Mazin Gilbert is vice president of Advanced Technology and Systems at AT&T Inc. (NYSE: T) and has been very involved in previous AT&T open source efforts at the Linux Foundation , including the Open Network Automation Platform (ONAP) . But as he points out, the need to move quickly on the AI front led AT&T to turn to the open source community much earlier in the process than it did with ONAP. (See AT&T VP: Using AI to Hyper-Automate Processes.)
And that's being driven in part by the urgency of scaling out physical infrastructure -- cellsites including small cells and micro cells, as well as white boxes -- to support 5G, Gilbert says.
Figure 1: AT&T's Mazin Gilbert
Today, AT&T has 75,000 macrocells, and several thousand microcells, but 5G will push the envelope to having 100,000-plus microcells, he explains in an interview.
"Where do you put those? What building? What pole? It takes a year to put one of those out today," he says. "That cannot scale. The question is how do you make this mainstream, reduce the time cycle, and take into account traffic changes?"

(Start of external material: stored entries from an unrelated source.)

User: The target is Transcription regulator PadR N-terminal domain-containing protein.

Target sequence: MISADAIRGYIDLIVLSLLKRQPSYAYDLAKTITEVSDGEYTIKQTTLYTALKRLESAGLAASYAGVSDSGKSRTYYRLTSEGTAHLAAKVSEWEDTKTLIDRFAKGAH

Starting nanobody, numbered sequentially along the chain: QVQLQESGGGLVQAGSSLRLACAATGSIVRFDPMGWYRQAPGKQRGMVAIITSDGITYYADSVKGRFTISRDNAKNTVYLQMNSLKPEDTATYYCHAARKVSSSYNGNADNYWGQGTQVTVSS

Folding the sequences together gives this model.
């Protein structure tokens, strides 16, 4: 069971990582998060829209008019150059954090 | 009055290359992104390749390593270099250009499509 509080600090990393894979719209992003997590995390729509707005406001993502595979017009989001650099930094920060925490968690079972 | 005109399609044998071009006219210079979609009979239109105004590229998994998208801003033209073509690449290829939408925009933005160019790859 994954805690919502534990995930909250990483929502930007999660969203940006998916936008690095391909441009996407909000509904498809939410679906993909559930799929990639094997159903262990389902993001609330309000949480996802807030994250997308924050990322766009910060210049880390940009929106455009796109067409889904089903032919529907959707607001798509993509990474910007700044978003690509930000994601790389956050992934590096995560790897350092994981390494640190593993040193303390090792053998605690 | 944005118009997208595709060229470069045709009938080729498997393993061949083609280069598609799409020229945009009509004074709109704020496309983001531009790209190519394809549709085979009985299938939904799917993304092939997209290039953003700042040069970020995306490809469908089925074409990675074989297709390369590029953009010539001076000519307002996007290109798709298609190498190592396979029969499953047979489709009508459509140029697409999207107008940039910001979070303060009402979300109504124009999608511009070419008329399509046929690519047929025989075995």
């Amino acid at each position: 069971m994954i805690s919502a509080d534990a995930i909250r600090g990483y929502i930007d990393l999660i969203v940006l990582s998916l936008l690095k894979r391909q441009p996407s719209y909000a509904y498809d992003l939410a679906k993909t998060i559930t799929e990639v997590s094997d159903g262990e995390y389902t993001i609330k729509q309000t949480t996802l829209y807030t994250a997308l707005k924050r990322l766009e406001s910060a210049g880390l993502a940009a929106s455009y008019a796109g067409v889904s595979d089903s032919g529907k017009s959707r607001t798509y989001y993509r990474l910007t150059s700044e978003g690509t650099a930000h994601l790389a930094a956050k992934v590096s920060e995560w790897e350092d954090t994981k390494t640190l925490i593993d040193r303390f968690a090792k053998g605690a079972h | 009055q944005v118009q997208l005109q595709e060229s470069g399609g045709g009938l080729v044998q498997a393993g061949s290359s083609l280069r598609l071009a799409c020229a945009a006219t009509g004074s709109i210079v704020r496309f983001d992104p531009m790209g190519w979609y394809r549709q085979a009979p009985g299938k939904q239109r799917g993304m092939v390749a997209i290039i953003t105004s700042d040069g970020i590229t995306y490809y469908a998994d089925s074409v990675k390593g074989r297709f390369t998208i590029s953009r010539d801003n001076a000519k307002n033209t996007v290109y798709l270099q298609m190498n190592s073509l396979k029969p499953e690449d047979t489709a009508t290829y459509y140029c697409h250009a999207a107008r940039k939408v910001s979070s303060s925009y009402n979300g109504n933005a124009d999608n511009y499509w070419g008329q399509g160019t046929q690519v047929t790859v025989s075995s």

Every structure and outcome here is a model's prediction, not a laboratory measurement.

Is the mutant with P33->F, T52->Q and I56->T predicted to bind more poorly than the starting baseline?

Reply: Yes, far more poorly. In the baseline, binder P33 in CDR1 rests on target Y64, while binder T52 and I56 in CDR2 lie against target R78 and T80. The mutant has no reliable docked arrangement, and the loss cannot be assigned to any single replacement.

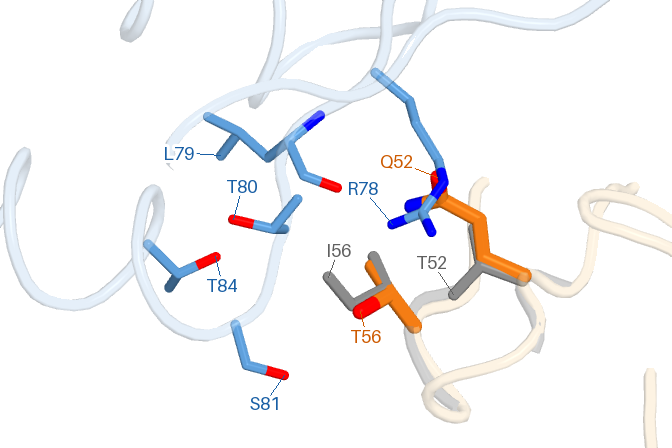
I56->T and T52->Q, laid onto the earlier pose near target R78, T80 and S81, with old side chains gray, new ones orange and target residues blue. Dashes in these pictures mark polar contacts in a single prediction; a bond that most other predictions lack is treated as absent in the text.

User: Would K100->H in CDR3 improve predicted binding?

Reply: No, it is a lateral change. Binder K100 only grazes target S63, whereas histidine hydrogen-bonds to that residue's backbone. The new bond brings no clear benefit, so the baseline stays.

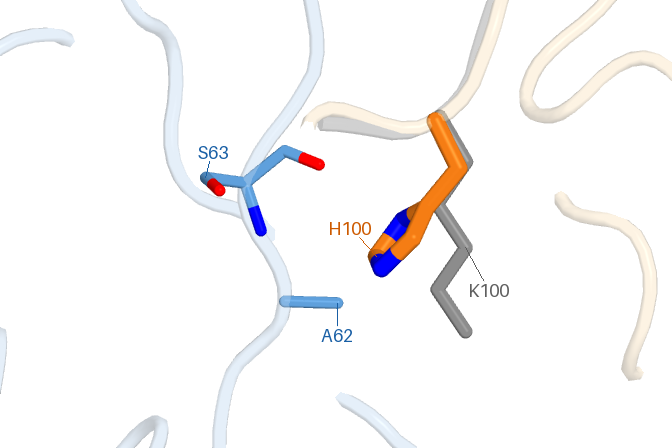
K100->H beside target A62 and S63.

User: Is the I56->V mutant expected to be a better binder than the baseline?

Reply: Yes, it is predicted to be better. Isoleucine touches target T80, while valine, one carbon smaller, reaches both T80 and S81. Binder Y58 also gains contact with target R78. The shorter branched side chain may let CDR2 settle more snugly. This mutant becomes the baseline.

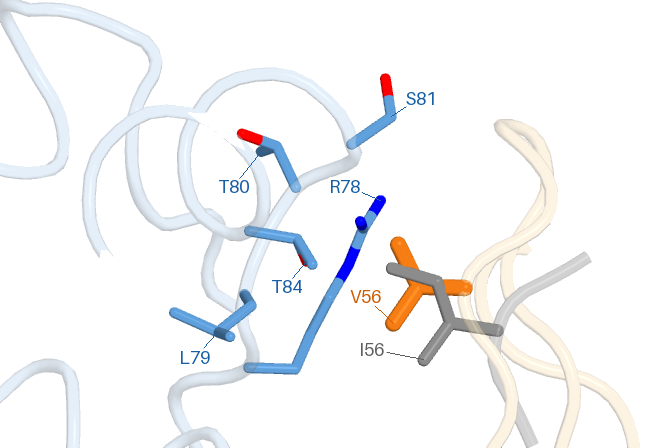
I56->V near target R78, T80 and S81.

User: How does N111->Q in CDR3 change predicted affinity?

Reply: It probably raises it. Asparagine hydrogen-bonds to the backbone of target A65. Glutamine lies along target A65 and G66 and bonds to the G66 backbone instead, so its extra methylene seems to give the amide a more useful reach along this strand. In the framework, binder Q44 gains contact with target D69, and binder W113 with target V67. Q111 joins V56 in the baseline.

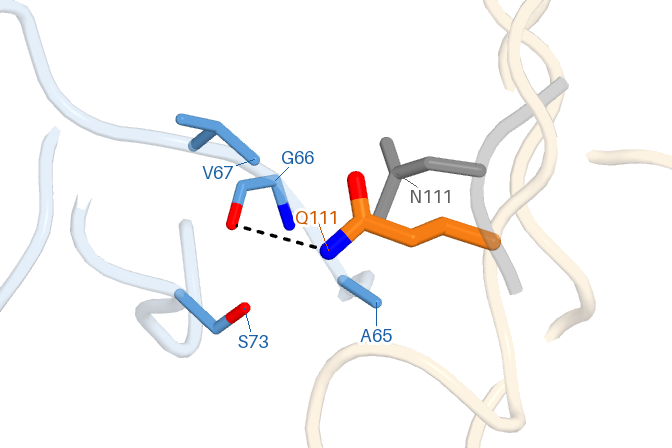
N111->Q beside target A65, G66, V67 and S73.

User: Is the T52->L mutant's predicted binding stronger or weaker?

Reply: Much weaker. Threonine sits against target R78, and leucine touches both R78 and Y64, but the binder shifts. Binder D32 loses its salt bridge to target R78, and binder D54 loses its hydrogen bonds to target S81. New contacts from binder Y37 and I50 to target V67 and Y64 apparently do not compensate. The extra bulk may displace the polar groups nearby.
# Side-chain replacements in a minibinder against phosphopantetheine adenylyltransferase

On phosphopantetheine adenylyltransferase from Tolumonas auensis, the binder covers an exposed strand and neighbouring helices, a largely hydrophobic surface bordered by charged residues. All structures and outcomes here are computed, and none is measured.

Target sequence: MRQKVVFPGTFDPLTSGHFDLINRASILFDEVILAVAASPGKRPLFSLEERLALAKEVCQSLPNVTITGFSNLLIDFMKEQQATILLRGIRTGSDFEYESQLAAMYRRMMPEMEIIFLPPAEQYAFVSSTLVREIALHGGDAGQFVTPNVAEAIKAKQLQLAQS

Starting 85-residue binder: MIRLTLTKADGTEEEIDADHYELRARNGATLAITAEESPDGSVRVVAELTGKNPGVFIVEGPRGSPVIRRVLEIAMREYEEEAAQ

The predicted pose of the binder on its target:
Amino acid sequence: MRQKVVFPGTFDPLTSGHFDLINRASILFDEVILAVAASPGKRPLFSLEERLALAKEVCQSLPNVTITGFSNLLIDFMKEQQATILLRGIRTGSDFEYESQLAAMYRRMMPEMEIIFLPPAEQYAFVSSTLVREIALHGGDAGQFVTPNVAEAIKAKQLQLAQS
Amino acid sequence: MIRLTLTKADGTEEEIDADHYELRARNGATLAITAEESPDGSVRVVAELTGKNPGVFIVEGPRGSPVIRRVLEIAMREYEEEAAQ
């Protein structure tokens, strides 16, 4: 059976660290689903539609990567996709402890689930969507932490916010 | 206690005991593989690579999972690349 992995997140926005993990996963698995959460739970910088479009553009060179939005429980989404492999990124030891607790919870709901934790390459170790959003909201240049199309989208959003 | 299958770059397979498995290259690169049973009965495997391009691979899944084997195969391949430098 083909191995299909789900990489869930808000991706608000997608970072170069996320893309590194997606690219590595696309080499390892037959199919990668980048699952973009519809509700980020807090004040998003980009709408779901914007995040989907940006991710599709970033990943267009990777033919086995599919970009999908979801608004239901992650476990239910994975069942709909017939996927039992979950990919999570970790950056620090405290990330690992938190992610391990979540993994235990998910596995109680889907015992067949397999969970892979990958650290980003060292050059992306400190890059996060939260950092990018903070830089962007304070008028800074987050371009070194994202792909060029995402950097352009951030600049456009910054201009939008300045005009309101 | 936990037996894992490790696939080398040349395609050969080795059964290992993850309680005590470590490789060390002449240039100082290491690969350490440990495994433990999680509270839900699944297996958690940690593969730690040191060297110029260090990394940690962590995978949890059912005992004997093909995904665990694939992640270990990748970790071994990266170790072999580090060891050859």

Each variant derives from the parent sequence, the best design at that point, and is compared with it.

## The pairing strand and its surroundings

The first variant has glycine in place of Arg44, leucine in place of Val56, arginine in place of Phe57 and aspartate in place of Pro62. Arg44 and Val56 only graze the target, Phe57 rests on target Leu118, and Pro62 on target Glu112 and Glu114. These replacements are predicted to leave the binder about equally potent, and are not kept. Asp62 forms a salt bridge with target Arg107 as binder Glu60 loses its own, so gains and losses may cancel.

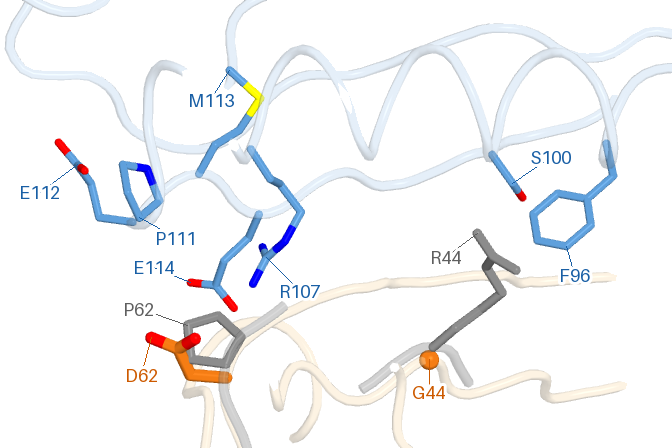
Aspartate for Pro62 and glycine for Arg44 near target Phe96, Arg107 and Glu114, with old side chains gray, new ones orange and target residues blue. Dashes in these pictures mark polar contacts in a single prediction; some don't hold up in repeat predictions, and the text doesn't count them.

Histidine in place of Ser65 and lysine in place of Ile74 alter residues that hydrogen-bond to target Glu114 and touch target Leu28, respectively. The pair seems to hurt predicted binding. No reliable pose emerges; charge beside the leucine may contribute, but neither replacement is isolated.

The answer, Gilbert says, is using machine learning and artificial intelligence to "redo completely the network planning process." To do that, AT&T is building a virtual world to be able to determine, "on the spot" where a microcell is needed and how it should be configured.
"We can't send an army of people every time we want to build one, it's not possible to scale 5G without it," he says.
Gilbert also agrees with the developing results of the current Light Reading readership poll that network maintenance and monitoring will be another area of immediate AI impact. (See AI's Impact.)
AT&T is currently piloting a project that uses AI and drones to check on the status of things such as the more than 8 million poles it owns today, that have to be maintained.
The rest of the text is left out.